### DESCRIPTION OF THE TASK
Set down exactly the entries below, beginning at their first line and ending at the line with "Folding the sequences".

━━━━━ GIVEN INFORMATION

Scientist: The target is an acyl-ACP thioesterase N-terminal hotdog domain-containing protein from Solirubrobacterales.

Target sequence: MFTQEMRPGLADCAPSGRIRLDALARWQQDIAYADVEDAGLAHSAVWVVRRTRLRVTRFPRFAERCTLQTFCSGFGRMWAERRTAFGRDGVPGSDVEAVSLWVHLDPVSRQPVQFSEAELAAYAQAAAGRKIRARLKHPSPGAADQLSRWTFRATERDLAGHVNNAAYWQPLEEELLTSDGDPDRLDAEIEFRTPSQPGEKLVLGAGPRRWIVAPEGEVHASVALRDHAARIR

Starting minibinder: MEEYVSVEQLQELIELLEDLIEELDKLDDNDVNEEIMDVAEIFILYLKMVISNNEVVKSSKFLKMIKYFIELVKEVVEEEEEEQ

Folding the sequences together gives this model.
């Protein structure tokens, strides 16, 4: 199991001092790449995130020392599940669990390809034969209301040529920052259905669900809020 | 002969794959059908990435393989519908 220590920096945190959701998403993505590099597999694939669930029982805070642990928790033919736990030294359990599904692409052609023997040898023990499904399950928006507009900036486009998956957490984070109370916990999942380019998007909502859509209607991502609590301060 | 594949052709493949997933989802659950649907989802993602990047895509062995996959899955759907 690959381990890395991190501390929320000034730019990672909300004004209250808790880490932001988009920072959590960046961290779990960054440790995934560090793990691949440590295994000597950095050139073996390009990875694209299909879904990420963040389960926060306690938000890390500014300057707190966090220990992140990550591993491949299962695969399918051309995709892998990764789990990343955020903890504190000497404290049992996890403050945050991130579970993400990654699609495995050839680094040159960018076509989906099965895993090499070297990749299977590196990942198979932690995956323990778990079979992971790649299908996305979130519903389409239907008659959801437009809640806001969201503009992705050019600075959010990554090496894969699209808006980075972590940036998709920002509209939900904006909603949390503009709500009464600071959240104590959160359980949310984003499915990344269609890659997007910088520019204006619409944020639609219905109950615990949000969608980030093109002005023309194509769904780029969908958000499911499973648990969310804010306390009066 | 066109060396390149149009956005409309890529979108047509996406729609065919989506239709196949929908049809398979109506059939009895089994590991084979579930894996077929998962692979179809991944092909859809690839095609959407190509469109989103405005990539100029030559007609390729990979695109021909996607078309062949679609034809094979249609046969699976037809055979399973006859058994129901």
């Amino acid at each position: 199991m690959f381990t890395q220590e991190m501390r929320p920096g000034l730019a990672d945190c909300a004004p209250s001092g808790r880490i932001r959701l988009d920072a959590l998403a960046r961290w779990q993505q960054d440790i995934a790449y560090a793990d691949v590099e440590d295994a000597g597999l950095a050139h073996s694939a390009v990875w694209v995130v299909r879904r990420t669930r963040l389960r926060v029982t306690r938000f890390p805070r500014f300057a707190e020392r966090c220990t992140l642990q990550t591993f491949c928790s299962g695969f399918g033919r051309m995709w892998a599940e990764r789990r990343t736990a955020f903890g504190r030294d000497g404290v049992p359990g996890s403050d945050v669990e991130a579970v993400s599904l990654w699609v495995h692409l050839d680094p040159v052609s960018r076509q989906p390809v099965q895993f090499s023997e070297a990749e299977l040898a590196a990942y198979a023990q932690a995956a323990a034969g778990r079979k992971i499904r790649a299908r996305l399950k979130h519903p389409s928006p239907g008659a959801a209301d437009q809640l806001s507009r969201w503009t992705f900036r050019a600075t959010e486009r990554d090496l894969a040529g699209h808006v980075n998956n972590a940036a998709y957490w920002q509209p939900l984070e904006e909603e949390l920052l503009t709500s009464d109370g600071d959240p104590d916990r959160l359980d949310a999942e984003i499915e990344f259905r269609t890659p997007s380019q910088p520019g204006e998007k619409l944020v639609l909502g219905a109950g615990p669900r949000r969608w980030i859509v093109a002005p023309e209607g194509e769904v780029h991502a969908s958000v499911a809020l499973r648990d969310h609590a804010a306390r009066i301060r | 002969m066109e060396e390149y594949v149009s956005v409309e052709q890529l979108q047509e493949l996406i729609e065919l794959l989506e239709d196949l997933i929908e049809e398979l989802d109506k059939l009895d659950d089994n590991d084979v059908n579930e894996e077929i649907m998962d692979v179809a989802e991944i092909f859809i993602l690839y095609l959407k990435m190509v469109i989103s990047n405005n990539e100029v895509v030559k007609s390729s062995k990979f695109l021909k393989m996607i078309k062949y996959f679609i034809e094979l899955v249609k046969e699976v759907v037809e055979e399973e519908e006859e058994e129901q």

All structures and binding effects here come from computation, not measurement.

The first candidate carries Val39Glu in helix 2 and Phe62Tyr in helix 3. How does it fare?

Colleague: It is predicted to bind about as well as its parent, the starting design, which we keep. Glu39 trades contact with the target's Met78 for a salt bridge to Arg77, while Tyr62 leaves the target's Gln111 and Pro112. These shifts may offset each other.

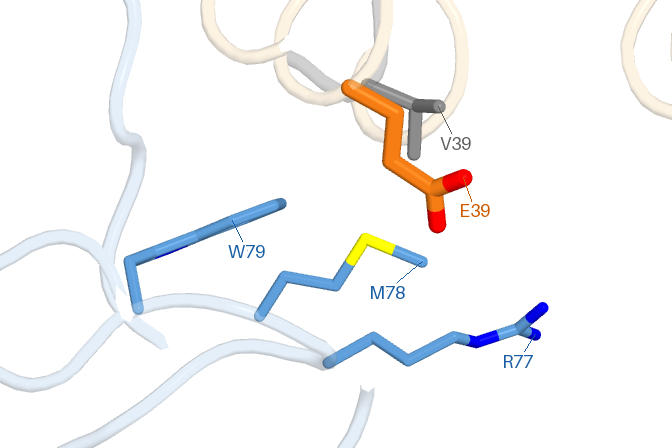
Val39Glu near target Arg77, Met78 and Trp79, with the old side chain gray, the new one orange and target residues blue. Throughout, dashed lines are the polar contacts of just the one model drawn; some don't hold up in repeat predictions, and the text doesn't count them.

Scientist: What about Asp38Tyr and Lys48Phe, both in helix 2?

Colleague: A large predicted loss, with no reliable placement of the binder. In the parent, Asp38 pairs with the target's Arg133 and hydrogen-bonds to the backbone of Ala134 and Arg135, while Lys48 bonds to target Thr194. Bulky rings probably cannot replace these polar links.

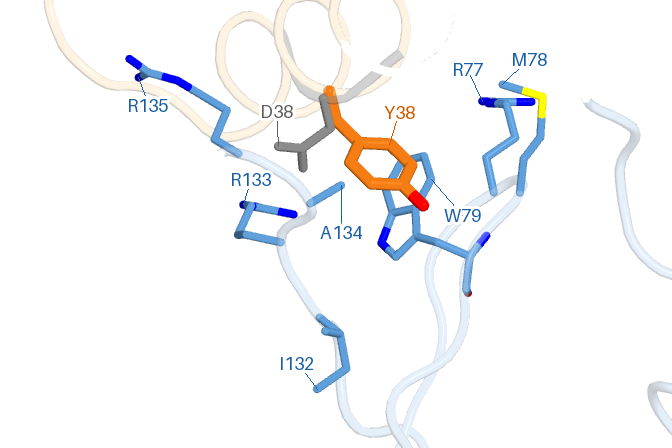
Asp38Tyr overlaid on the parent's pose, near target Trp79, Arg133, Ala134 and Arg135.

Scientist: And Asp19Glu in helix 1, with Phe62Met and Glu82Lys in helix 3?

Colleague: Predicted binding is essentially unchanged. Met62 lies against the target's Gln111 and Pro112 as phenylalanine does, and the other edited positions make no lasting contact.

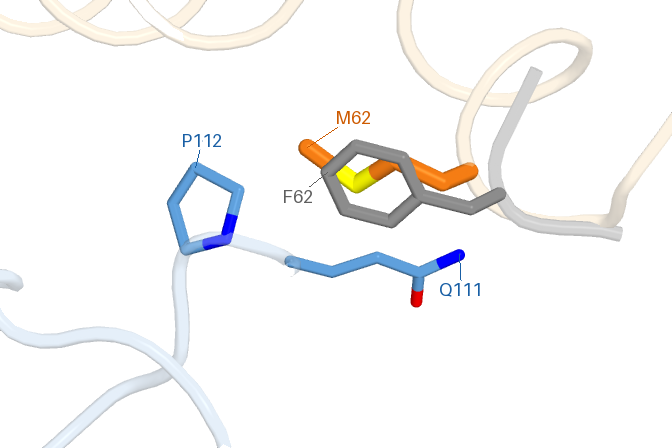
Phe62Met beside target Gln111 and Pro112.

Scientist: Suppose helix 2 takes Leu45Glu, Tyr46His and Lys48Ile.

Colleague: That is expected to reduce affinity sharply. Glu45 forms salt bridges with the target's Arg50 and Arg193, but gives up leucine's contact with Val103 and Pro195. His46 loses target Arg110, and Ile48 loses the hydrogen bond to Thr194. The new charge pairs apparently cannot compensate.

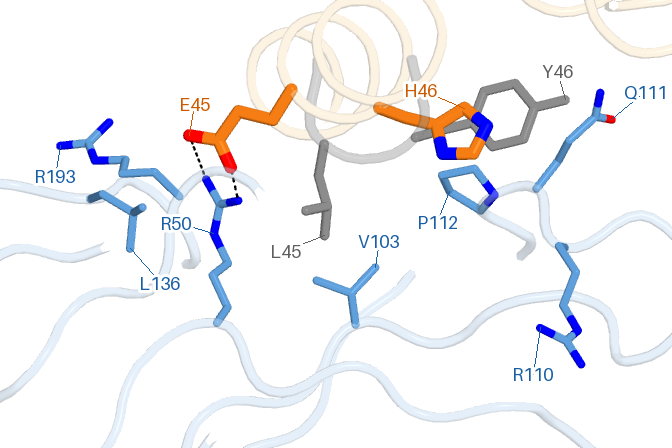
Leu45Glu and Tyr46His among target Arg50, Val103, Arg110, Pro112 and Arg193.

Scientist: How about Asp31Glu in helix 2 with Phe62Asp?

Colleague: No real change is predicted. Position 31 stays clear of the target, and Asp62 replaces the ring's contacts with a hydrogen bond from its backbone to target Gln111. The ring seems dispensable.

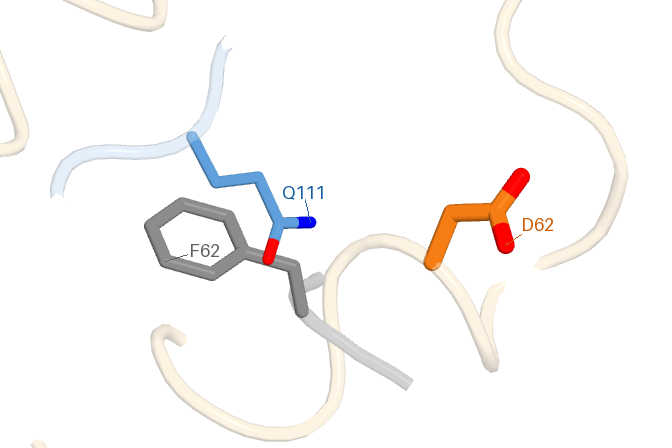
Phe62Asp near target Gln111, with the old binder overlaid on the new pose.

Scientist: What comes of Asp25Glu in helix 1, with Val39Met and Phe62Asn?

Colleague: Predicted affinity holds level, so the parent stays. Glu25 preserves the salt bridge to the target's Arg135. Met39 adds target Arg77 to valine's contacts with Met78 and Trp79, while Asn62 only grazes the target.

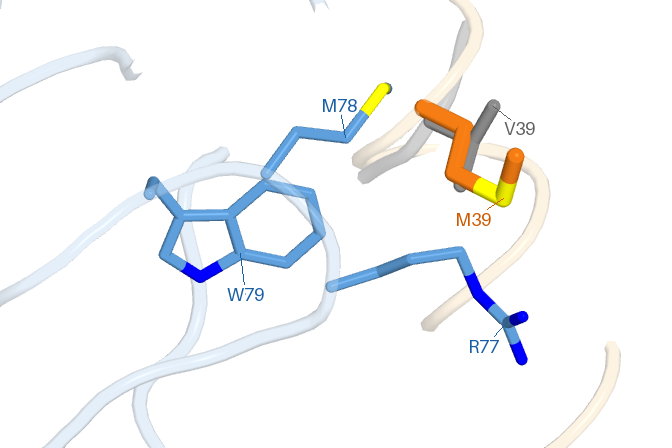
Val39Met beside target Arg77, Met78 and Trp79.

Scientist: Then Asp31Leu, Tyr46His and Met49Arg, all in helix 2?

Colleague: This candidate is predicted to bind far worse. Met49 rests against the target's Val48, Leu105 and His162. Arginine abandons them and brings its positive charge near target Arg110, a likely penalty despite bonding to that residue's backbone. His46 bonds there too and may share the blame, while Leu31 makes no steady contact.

━━━━━━━━━━

### PROBLEM SOLUTION
Scientist: The target is an acyl-ACP thioesterase N-terminal hotdog domain-containing protein from Solirubrobacterales.

Target sequence: MFTQEMRPGLADCAPSGRIRLDALARWQQDIAYADVEDAGLAHSAVWVVRRTRLRVTRFPRFAERCTLQTFCSGFGRMWAERRTAFGRDGVPGSDVEAVSLWVHLDPVSRQPVQFSEAELAAYAQAAAGRKIRARLKHPSPGAADQLSRWTFRATERDLAGHVNNAAYWQPLEEELLTSDGDPDRLDAEIEFRTPSQPGEKLVLGAGPRRWIVAPEGEVHASVALRDHAARIR

Starting minibinder: MEEYVSVEQLQELIELLEDLIEELDKLDDNDVNEEIMDVAEIFILYLKMVISNNEVVKSSKFLKMIKYFIELVKEVVEEEEEEQ

Folding the sequences together gives this model.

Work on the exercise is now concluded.